The definition looks pretty straightforward, but it isn’t. Here’s why:
United States citizenship is based on birthright rather than on the right of blood. Birthright citizenship means that citizenship depends on where a person is born rather than who his or her parents are.
The birthright basis of U.S. citizenship was confirmed by the U.S. Supreme Court in 1898. This ruling was made in the case of Wong Kim Ark, who was born in the United States to Chinese noncitizen parents. The court decided that he was a U.S. citizen even though his parents were not.
Chief Justice Melville Fuller in his dissenting opinion in Wong’s case put his finger on a problem with the birthright rule: It is unreasonable to conclude that ‘natural born citizen’ applied to everybody born within the geographical tract known as the United States, irrespective of circumstances; and that the children of foreigners, happening to be born to them while passing through the country . . . were eligible to the presidency, while children of our citizens, born abroad, were not.
The definition of citizenship in the Fourteenth Amendment is very different from what it would have been at the time when the Bill of Rights was ratified in 1791. Back then, not everybody who was born in the United States and subject to the jurisdiction thereof was a citizen, because slaves were not recognized as citizens even though most of them had been born in the United States.

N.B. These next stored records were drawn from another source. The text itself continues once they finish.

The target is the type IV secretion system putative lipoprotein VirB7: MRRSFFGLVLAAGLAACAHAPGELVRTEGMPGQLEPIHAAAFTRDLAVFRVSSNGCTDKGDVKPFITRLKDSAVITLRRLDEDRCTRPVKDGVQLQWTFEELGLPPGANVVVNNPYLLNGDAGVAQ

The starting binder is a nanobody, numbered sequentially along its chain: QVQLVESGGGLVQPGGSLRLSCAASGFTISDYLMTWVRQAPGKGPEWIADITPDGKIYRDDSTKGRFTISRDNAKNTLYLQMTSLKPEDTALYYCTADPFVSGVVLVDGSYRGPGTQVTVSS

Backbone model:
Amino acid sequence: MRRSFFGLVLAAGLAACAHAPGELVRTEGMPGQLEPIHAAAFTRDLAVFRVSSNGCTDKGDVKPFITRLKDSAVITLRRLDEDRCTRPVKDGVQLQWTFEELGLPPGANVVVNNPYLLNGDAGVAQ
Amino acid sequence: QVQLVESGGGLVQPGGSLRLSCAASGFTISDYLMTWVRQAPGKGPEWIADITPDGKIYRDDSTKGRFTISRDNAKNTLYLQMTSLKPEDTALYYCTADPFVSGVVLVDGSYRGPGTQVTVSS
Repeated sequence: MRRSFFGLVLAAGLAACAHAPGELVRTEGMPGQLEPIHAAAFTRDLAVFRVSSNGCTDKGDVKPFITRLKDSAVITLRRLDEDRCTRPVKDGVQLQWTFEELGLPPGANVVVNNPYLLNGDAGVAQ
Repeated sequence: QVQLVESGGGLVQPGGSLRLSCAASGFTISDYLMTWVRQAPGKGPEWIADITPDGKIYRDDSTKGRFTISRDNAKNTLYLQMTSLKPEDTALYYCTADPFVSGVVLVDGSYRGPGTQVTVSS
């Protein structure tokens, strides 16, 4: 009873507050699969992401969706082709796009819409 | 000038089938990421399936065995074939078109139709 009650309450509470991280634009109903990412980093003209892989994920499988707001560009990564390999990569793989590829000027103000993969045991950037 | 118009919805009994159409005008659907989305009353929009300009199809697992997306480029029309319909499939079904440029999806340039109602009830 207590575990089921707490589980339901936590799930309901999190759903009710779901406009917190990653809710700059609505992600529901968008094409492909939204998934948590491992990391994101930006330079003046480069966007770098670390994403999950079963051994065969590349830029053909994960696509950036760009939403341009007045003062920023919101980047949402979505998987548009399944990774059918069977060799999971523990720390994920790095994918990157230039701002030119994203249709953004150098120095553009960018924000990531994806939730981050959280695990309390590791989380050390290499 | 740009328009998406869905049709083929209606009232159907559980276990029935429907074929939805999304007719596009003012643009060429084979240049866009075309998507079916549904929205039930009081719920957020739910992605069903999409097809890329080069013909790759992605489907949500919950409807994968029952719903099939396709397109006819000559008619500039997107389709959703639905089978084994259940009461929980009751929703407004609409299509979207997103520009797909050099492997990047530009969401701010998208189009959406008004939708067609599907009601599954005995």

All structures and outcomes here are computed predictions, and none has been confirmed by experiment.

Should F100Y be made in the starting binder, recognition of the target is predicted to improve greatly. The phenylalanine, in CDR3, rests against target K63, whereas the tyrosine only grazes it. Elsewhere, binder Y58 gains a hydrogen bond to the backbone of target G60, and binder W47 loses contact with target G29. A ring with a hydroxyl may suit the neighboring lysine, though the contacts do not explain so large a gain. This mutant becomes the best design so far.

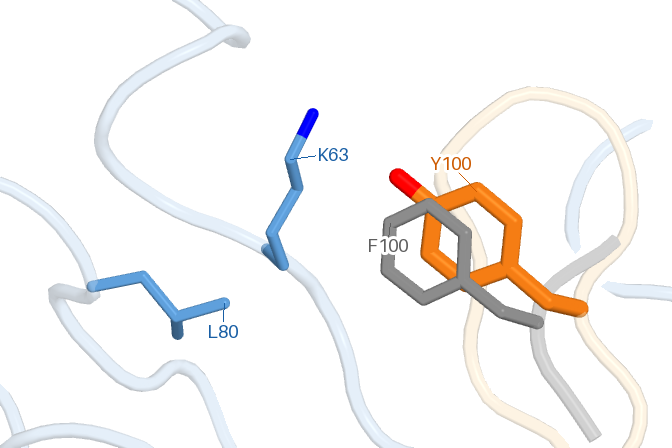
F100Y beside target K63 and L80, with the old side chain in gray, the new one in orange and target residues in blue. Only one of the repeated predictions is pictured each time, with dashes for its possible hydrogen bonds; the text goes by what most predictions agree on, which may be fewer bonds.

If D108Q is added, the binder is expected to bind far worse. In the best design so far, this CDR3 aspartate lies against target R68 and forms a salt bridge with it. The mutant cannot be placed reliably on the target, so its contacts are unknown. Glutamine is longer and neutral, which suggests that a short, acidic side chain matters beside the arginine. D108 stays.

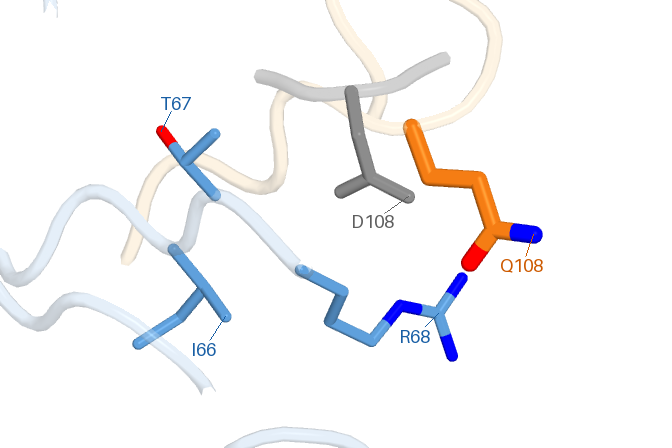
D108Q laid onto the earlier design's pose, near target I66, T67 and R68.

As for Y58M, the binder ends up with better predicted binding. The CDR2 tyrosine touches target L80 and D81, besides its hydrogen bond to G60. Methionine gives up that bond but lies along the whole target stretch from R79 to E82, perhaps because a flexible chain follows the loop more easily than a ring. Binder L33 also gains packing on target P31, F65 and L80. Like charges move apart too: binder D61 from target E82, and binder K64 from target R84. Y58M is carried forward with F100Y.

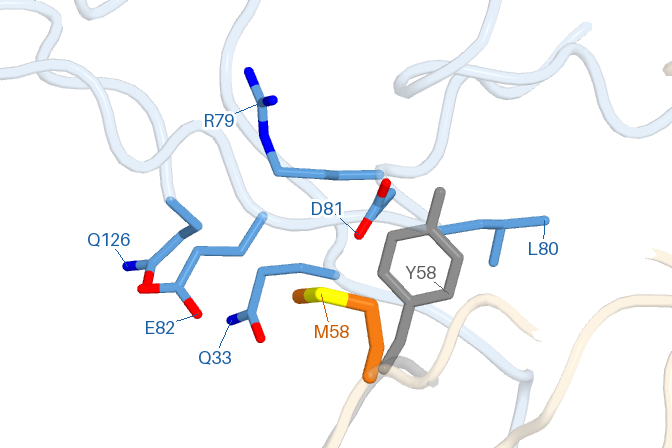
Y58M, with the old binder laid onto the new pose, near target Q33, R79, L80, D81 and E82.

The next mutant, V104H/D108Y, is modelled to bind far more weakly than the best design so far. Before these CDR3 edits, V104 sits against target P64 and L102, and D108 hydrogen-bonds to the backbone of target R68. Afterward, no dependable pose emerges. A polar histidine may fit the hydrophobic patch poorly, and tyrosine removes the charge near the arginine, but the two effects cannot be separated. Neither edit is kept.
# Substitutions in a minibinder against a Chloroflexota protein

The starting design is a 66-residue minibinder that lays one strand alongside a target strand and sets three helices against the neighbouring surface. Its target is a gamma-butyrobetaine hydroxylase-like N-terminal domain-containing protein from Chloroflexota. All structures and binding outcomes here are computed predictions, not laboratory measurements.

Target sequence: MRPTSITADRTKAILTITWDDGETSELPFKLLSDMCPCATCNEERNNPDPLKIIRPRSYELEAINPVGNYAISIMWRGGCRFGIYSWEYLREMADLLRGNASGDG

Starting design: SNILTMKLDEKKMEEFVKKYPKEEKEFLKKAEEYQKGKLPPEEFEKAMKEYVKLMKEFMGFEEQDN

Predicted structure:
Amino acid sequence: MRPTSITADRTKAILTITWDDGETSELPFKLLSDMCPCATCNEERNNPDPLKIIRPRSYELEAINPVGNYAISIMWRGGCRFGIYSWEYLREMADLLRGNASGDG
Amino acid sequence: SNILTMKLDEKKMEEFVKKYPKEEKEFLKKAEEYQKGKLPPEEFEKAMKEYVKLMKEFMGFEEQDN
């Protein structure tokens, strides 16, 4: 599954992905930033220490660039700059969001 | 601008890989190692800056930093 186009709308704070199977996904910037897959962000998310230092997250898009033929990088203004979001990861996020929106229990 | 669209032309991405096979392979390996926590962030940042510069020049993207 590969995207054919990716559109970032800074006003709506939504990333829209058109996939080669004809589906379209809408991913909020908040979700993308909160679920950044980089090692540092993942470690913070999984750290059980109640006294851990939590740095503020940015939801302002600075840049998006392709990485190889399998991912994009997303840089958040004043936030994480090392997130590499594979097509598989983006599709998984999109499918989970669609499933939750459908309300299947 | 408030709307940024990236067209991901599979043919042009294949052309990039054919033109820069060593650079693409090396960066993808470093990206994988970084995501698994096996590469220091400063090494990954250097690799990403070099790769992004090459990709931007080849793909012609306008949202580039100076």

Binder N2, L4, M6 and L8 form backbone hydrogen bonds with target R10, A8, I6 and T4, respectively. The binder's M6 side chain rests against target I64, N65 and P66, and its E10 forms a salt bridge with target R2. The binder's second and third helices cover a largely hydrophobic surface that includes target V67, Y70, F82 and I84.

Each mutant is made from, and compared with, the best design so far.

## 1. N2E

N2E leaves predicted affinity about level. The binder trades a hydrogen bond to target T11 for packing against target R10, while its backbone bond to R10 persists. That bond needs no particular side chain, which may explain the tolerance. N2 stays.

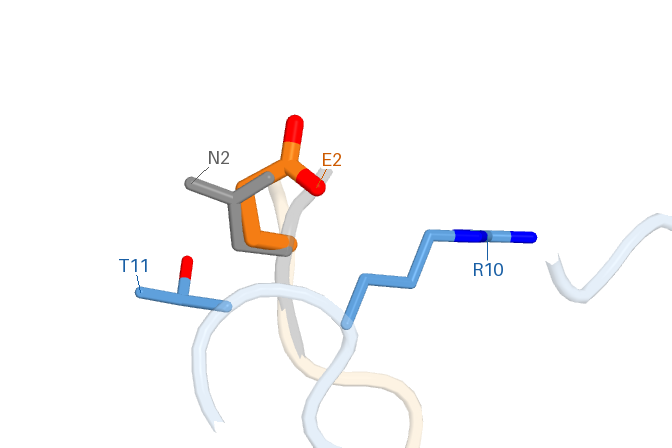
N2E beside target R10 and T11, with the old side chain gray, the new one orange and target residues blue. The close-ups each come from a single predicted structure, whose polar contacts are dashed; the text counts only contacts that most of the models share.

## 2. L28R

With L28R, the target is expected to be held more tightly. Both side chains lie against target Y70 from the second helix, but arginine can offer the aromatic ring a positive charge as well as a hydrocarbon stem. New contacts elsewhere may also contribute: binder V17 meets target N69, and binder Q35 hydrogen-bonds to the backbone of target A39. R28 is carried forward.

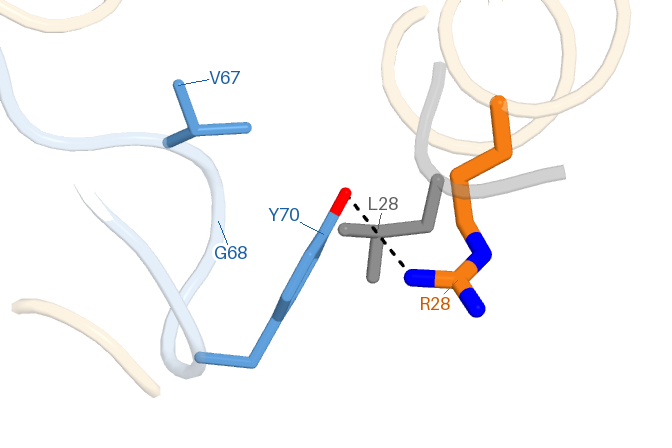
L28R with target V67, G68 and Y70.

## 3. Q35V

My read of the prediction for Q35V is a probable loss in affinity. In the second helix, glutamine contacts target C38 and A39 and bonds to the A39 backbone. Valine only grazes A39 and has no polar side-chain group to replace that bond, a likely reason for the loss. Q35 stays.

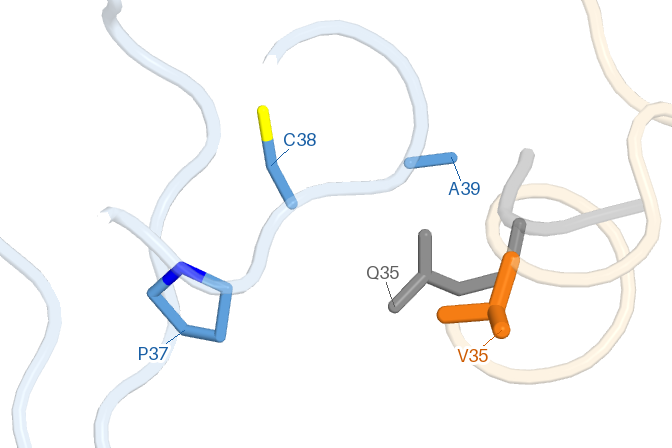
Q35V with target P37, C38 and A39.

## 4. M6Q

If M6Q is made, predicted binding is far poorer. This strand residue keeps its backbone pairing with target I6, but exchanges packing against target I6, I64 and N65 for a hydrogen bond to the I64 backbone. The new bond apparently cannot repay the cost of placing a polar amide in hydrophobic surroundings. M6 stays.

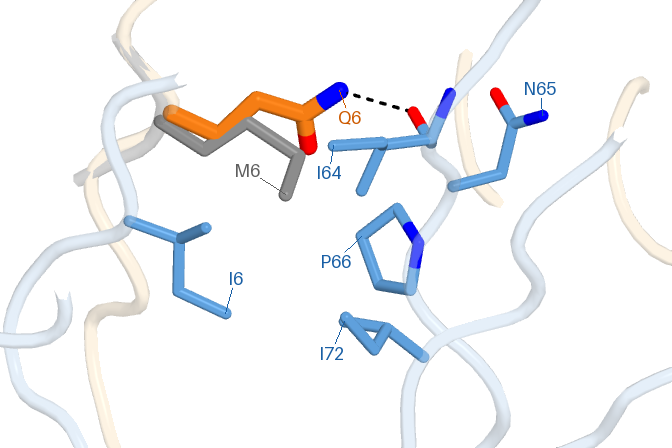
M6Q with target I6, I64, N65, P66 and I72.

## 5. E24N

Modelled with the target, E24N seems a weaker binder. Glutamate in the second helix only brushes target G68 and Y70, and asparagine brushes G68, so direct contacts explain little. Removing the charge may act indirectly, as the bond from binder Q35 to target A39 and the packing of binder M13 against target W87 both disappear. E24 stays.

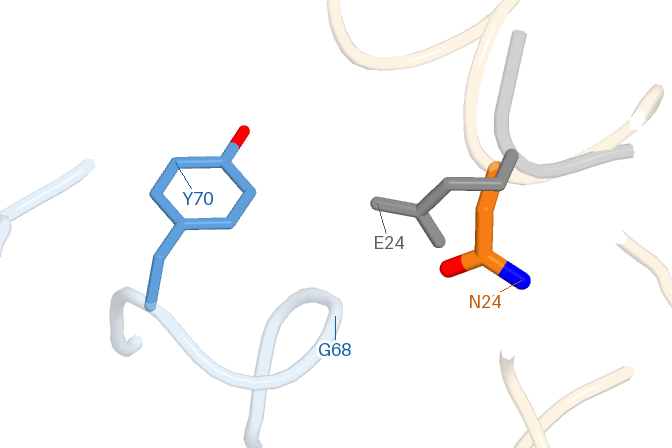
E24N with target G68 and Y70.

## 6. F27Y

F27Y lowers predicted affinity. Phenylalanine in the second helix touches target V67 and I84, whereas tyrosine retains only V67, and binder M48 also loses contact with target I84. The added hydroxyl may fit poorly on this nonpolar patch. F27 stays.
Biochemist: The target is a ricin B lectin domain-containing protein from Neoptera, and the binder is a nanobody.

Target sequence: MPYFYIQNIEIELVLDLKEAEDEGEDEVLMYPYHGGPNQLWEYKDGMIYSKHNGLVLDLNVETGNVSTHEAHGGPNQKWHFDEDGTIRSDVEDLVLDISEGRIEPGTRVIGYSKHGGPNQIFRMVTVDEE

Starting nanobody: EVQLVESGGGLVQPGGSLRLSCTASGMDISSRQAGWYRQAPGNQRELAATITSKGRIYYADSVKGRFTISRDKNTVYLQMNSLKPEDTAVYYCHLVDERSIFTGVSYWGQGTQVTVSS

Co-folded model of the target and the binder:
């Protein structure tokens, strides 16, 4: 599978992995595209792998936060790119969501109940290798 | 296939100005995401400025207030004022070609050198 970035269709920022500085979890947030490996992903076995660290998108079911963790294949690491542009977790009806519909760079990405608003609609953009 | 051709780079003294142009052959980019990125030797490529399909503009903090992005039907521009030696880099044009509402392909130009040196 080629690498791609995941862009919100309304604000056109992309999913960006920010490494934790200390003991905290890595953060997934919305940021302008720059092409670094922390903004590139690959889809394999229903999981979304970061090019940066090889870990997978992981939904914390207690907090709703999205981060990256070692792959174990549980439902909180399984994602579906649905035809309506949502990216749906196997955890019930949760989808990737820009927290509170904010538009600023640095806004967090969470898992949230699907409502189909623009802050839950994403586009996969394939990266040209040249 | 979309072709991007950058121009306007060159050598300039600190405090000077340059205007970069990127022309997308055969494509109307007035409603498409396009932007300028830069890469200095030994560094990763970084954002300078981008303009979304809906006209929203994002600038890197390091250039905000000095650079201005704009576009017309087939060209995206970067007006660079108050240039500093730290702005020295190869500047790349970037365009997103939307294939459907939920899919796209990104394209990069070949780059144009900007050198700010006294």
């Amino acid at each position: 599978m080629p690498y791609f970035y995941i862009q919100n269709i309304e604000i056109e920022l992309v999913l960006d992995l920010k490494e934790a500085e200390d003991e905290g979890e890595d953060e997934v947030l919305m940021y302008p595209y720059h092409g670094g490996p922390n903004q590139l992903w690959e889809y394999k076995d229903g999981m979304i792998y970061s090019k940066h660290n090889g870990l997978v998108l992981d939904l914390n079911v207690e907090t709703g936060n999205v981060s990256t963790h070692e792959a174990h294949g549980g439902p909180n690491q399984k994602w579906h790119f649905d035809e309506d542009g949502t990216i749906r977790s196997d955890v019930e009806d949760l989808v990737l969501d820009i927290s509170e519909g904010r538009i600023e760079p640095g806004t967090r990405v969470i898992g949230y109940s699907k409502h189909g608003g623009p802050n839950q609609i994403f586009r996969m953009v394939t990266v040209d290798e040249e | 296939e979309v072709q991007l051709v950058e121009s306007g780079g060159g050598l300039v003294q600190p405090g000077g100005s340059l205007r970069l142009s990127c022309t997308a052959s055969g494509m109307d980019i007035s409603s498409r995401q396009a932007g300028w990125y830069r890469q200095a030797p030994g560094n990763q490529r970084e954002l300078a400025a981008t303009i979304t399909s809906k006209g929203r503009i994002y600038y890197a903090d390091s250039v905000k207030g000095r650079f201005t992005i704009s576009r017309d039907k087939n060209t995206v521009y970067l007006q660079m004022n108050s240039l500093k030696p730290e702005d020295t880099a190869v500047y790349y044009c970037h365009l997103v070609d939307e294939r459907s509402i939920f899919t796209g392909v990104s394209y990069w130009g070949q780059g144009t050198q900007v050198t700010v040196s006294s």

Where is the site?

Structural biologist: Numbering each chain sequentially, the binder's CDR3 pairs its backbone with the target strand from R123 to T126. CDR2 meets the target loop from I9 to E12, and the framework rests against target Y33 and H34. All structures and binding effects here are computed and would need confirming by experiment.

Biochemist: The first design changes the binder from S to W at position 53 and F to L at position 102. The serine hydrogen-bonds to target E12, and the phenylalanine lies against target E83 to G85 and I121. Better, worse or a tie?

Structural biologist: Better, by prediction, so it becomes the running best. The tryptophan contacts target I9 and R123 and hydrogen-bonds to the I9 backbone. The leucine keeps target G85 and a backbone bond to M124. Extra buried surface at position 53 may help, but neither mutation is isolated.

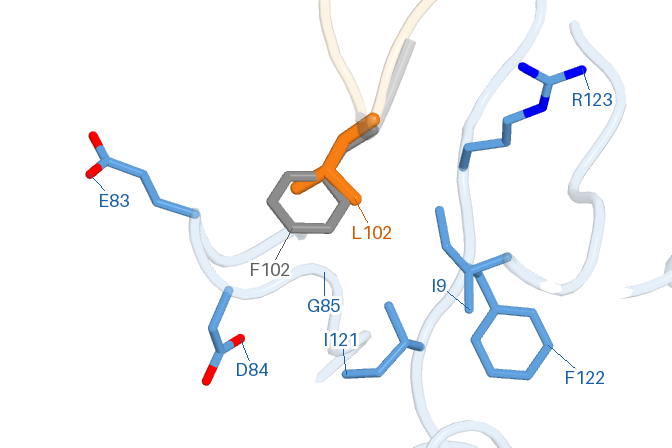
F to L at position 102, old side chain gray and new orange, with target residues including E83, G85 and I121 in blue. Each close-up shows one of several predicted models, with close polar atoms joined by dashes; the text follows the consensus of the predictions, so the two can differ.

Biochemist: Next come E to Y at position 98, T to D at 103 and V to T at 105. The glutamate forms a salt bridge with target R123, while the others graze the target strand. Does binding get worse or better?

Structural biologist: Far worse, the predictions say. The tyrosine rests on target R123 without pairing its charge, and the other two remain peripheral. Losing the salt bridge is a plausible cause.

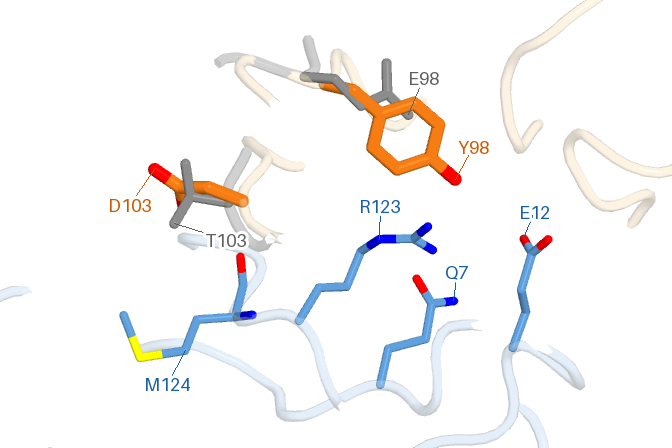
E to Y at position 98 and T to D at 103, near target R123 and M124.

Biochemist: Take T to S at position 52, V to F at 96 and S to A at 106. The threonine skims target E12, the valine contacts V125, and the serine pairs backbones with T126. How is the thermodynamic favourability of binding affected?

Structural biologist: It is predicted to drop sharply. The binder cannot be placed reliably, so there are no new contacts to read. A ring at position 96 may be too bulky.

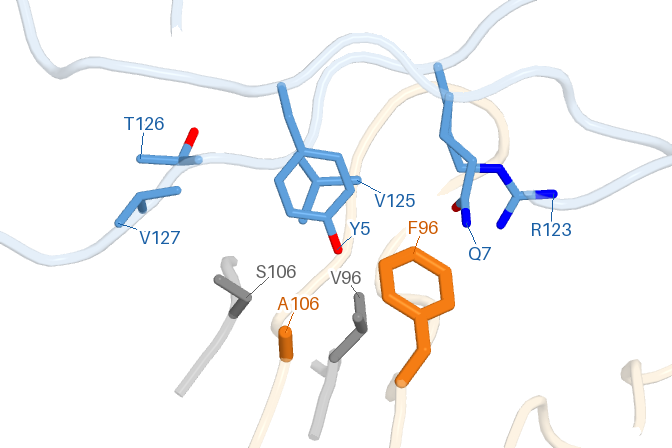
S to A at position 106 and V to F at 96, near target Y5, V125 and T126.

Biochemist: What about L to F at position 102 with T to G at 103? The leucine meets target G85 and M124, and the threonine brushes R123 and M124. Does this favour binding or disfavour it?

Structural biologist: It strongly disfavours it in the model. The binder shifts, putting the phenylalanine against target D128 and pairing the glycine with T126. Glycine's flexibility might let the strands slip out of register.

This definition of citizenship contains a twofold test. To be a citizen you have to be born or naturalized in the United States and subject to the jurisdiction thereof. Let’s see how that pans out in practice:
The children of U.S. citizens are automatically citizens if they are born in the United States.
Laws passed by Congress have also given automatic U.S. citizenship to children born outside the United States, provided at least one of their parents is a U.S. citizen — even if they are born out of wedlock. (Precise conditions vary according to the dates of birth of the children concerned.)
Any child under 18 who has been adopted by a U.S. citizen gets citizenship immediately on arrival in the United States under the Child Citizenship Act of 2000.
The children of aliens who are lawfully in the United States are automatically U.S. citizens — provided the children are born in the United States.
What about the children of illegal aliens? The law is clear on this point. All children born in the United States are U.S. citizens, regardless of their parents’ legal status. But this law is not universally popular among Americans.
Where does subject to the jurisdiction thereof come in? This provision excludes the children of foreign diplomats from becoming U.S. citizens, even if they are born in the United States. Don’t foreign diplomats and their kids have to obey U.S. law while they’re in the United States? No. The best evidence of their privileged position is the mountain of parking and speeding tickets that diplomats and their families are allowed to ignore every year.
What about disloyal citizens? Can they be stripped of their citizenship on the ground that they have rejected the jurisdiction of the United States? No. In 2004, the U.S. Supreme Court heard a case involving Yaser Hamdi. Hamdi was allegedly fighting on the side of the Taliban when he was captured in Afghanistan in 2001.
Could the U.S. government hold him in Guantanamo Bay and deny him due process as an illegal enemy combatant? No, said the Supreme Court, because he was a U.S. citizen. He was born in the United States and raised in Saudi Arabia, of which he was also a citizen. Faced with a judicial brick wall, the U.S. government made a deal with Hamdi. In return for his release, Hamdi gave up his U.S. citizenship and promised to live permanently in Saudi Arabia.